Blepharitis is a chronic ocular inflammation that primarily affects the eyelid margins and is a common cause of chronic ocular irritation. 1
Types and Classification
Blepharitis can be classified according to anatomic location:
Anterior Blepharitis:
- Affects the eyelid skin, base of the eyelashes, and eyelash follicles
- Subtypes include:
- Staphylococcal blepharitis: Characterized by scaling, crusting, erythema of the eyelid margin, and collarette formation at the base of the cilia
- Seborrheic blepharitis: Features greasy scaling of the anterior eyelid, often with concurrent seborrheic dermatitis of eyebrows and scalp
Posterior Blepharitis:
- Affects the meibomian glands
- Also known as Meibomian Gland Dysfunction (MGD)
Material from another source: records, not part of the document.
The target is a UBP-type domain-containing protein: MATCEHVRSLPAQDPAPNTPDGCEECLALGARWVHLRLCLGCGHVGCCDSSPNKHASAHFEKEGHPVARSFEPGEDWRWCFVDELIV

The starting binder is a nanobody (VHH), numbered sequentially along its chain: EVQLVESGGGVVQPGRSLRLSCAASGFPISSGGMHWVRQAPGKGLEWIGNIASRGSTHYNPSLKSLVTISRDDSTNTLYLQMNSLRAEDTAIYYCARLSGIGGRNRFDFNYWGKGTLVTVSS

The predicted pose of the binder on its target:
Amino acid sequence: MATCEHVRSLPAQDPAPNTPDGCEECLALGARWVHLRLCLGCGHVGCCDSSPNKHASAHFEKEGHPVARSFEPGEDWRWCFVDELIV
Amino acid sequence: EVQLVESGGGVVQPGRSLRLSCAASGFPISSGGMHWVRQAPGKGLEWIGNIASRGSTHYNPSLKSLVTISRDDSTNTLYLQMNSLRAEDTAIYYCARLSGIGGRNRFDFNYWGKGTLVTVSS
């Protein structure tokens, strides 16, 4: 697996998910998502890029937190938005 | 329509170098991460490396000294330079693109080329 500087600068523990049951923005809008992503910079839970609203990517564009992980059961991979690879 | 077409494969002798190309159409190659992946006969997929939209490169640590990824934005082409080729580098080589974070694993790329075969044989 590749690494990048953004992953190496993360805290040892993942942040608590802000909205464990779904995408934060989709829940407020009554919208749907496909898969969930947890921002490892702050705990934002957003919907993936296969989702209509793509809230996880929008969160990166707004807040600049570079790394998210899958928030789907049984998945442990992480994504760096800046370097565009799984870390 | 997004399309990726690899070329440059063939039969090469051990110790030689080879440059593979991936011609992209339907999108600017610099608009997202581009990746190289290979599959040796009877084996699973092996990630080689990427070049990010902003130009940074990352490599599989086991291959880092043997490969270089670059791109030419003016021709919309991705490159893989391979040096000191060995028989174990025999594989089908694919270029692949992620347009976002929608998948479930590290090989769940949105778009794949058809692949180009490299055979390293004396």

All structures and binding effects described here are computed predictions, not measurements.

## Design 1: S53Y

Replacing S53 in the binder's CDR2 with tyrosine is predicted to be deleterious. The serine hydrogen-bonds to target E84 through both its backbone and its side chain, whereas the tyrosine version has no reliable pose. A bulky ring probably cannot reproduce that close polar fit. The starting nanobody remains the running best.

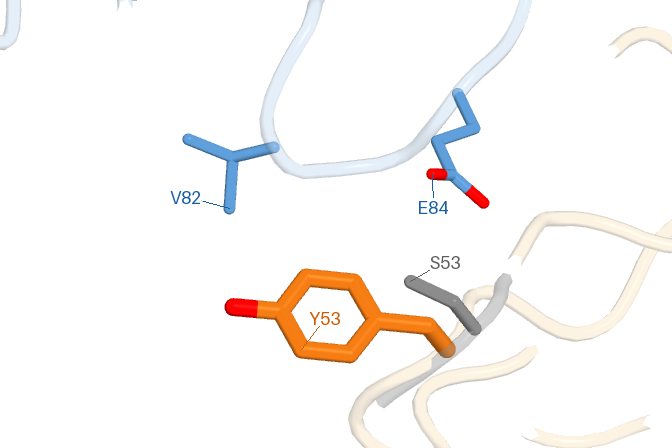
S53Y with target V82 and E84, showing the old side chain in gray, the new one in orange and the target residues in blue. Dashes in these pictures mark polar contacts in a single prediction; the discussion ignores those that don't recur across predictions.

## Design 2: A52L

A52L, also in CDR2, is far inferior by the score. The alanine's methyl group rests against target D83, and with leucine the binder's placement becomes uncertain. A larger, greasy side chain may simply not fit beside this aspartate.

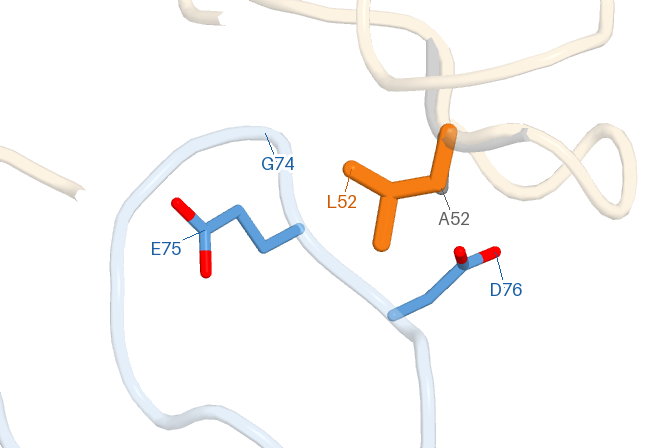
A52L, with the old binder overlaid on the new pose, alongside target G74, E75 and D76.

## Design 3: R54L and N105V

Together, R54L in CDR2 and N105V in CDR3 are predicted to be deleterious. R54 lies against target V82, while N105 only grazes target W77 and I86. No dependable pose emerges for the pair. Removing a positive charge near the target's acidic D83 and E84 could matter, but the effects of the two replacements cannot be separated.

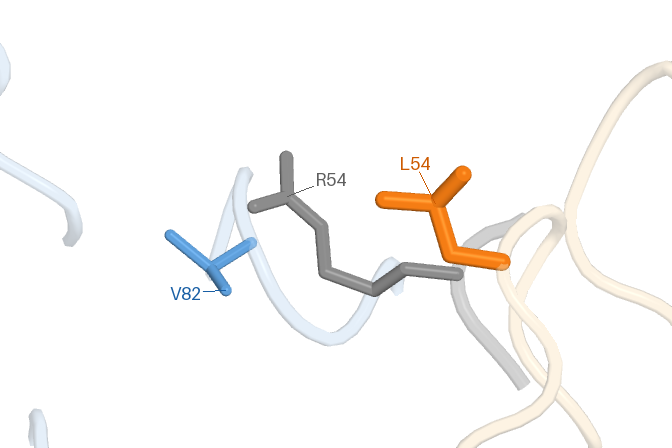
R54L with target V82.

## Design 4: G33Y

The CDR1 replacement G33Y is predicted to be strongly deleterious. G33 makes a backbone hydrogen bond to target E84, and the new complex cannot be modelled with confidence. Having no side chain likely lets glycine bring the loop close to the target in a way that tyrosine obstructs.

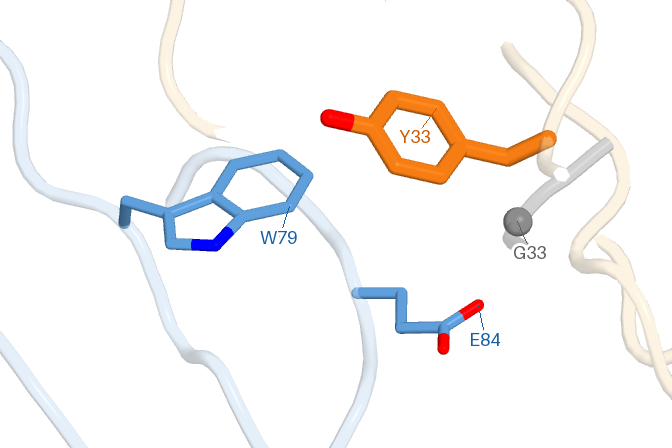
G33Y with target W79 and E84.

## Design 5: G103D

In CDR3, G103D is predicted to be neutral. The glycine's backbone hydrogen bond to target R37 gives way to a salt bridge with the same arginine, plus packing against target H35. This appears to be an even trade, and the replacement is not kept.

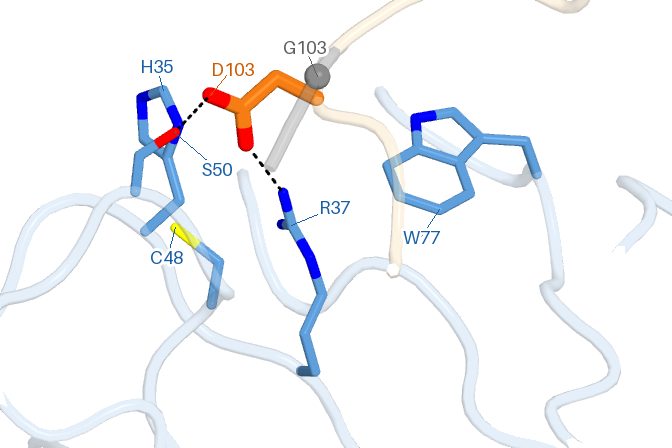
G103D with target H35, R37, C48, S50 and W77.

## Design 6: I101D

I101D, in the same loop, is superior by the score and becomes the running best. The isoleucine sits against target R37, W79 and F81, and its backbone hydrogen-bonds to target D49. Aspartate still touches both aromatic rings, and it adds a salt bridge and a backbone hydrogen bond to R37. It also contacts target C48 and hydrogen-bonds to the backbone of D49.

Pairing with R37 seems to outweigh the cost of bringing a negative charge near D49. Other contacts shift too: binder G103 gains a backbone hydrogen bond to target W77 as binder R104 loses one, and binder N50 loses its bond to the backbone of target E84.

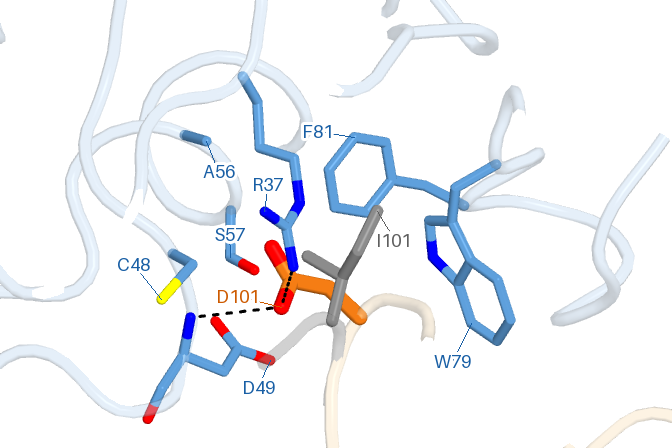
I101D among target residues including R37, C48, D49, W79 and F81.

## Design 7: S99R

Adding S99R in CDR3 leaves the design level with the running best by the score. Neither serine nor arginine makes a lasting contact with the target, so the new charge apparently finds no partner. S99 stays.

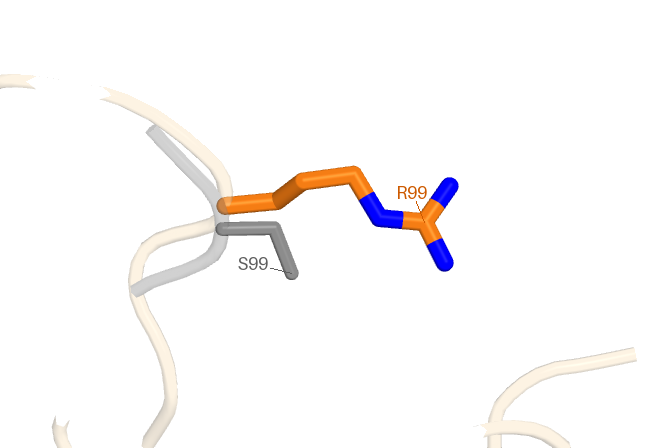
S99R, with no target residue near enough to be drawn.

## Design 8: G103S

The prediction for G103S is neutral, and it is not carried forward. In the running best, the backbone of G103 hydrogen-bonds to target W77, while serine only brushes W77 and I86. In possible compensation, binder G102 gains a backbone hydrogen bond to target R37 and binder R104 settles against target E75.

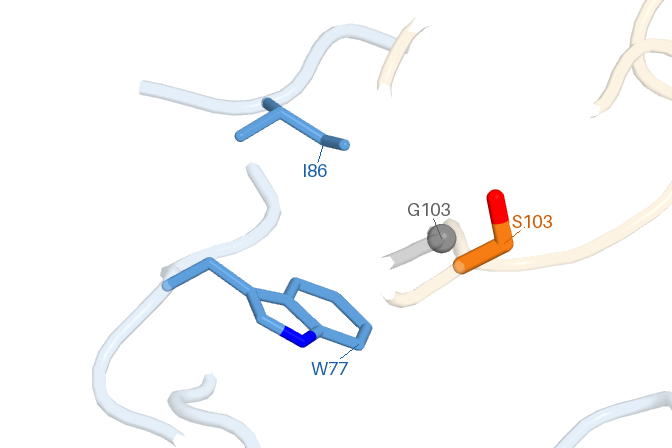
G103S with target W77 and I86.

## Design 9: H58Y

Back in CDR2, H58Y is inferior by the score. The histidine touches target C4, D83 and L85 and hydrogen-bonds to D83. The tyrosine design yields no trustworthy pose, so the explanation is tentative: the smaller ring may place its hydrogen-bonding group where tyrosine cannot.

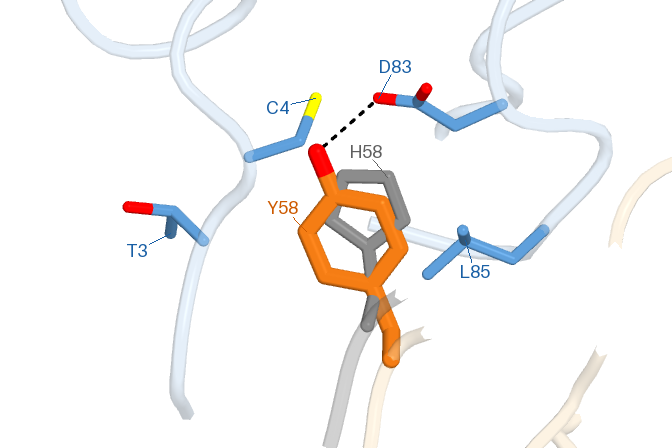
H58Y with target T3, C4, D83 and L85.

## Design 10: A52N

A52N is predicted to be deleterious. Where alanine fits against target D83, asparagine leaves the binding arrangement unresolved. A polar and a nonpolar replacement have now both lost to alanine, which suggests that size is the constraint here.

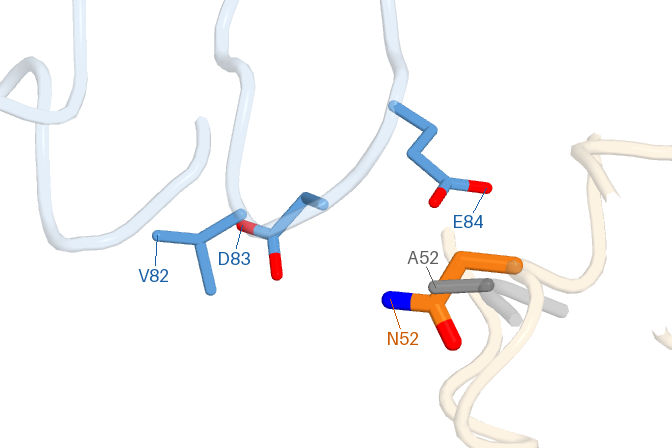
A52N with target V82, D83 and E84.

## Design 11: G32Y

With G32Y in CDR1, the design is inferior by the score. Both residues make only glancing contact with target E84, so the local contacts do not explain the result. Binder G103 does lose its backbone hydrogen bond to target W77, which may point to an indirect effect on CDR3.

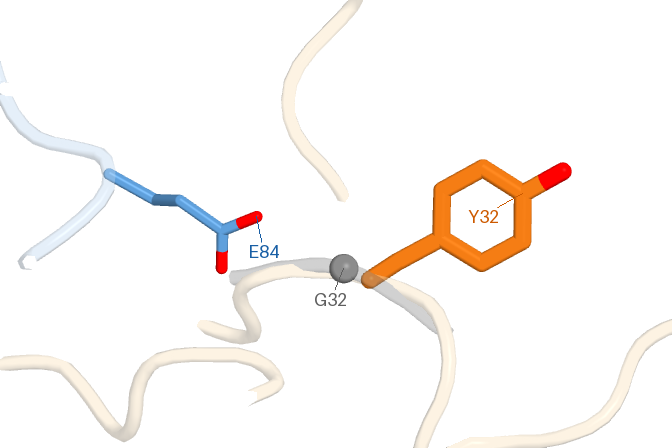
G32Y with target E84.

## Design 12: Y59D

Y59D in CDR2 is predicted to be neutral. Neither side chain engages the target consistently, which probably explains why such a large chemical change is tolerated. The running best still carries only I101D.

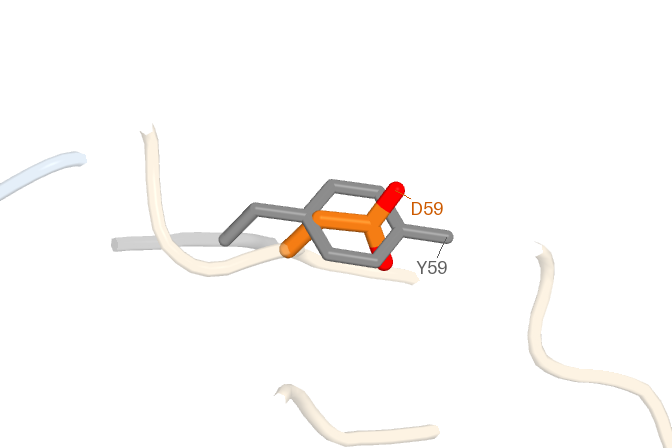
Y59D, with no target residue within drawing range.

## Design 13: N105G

- Characterized by terminal duct obstruction and/or changes in glandular secretion
Clinical Presentation
Common Symptoms:
- Redness and irritation
- Burning sensation
- Tearing
- Itching
- Crusting of eyelashes
- Loss of eyelashes
- Eyelid sticking
- Blurring or fluctuating vision
- Contact lens intolerance
- Photophobia
- Increased frequency of blinking
- Recurrent hordeola (styes)
Key Diagnostic Feature:
- Time pattern: Symptoms typically worsen in the morning in blepharitis, whereas symptoms worsen later in the day in aqueous deficient dry eye 1
Physical Examination Findings:
Anterior Blepharitis:
- Scaling and crusting at eyelid margins
- Erythema of eyelid margins
- Collarette formation at base of eyelashes
- Ulcerations (in severe cases)
Posterior Blepharitis/MGD:
- Prominent blood vessels crossing the mucocutaneous junction
- Frothy discharge along eyelid margin
- Pouting or plugging of meibomian orifices
- Thickened meibomian secretions (ranging from turbid fluid to thick cheese-like material)
- Thickening and scalloping of eyelid margin
- Trichiasis (misdirected eyelashes)
- Chalazia
Pathophysiology
Anterior Blepharitis:
- Staphylococcal: Staphylococcus aureus is isolated with greater frequency from eyelids of patients with staphylococcal blepharitis 1
- Bacterial toxins and immune-mediated mechanisms contribute to inflammation
- Enhanced cell-mediated immunity to S. aureus detected in 40% of patients with chronic blepharitis 1
Posterior Blepharitis:
- Decreased availability of normal meibum to lid margin and tear film
- Results in tear film instability and hyperosmolarity
- Often associated with rosacea or seborrheic dermatitis
Natural History and Complications
Blepharitis is typically a chronic condition with periods of exacerbation and remission 1. Although onset usually occurs in middle-aged adults, it can begin in childhood.
Potential complications if left untreated:
- Eyelash loss
- Eyelid scarring with trichiasis
- Corneal involvement:
- Punctate epithelial erosions
- Marginal infiltrates
- Peripheral corneal epithelial defects
- Corneal neovascularization and scarring
- Ulceration and perforation (rare, more common in children)
Management Approach
Blepharitis is typically a chronic condition that cannot be permanently cured, and successful management depends on patient compliance with a treatment regimen. 1
First-line Treatment:
Lid Hygiene:
- Warm compresses to soften crusts and meibomian secretions
- Gentle lid scrubs to remove crusts and debris
- For blepharitis with crusts and scales, these should be carefully removed before applying any medication 2
Topical Antibiotics:
- Bacitracin ointment applied directly to the conjunctival sac 1-3 times daily 2
- For blepharitis, spread uniformly over lid margins after removing scales and crusts
Combination Therapy:
- Topical antibiotic-corticosteroid combinations may be effective for addressing both infectious and inflammatory components
For Refractory Cases:
- Oral antibiotics may be considered
- Caution: Oral azithromycin may lead to abnormalities in cardiac electrical activity and potentially serious heart rhythm irregularities in patients with cardiovascular problems 1
Important Clinical Considerations
Differential Diagnosis: In patients who do not respond to therapy, consider:
- Carcinoma
- Immune-mediated diseases
- Especially important if blepharitis is associated with eyelash loss and/or conjunctival cicatricial changes 1
Special Populations:
Monitoring:
- Regular follow-up to assess treatment response
- Early diagnosis and appropriate treatment can prevent disfigurement and may be lifesaving in some cases 1
Remember that blepharitis frequently coexists with other ocular surface diseases, making management challenging and often requiring a long-term approach focused on controlling symptoms rather than achieving complete cure.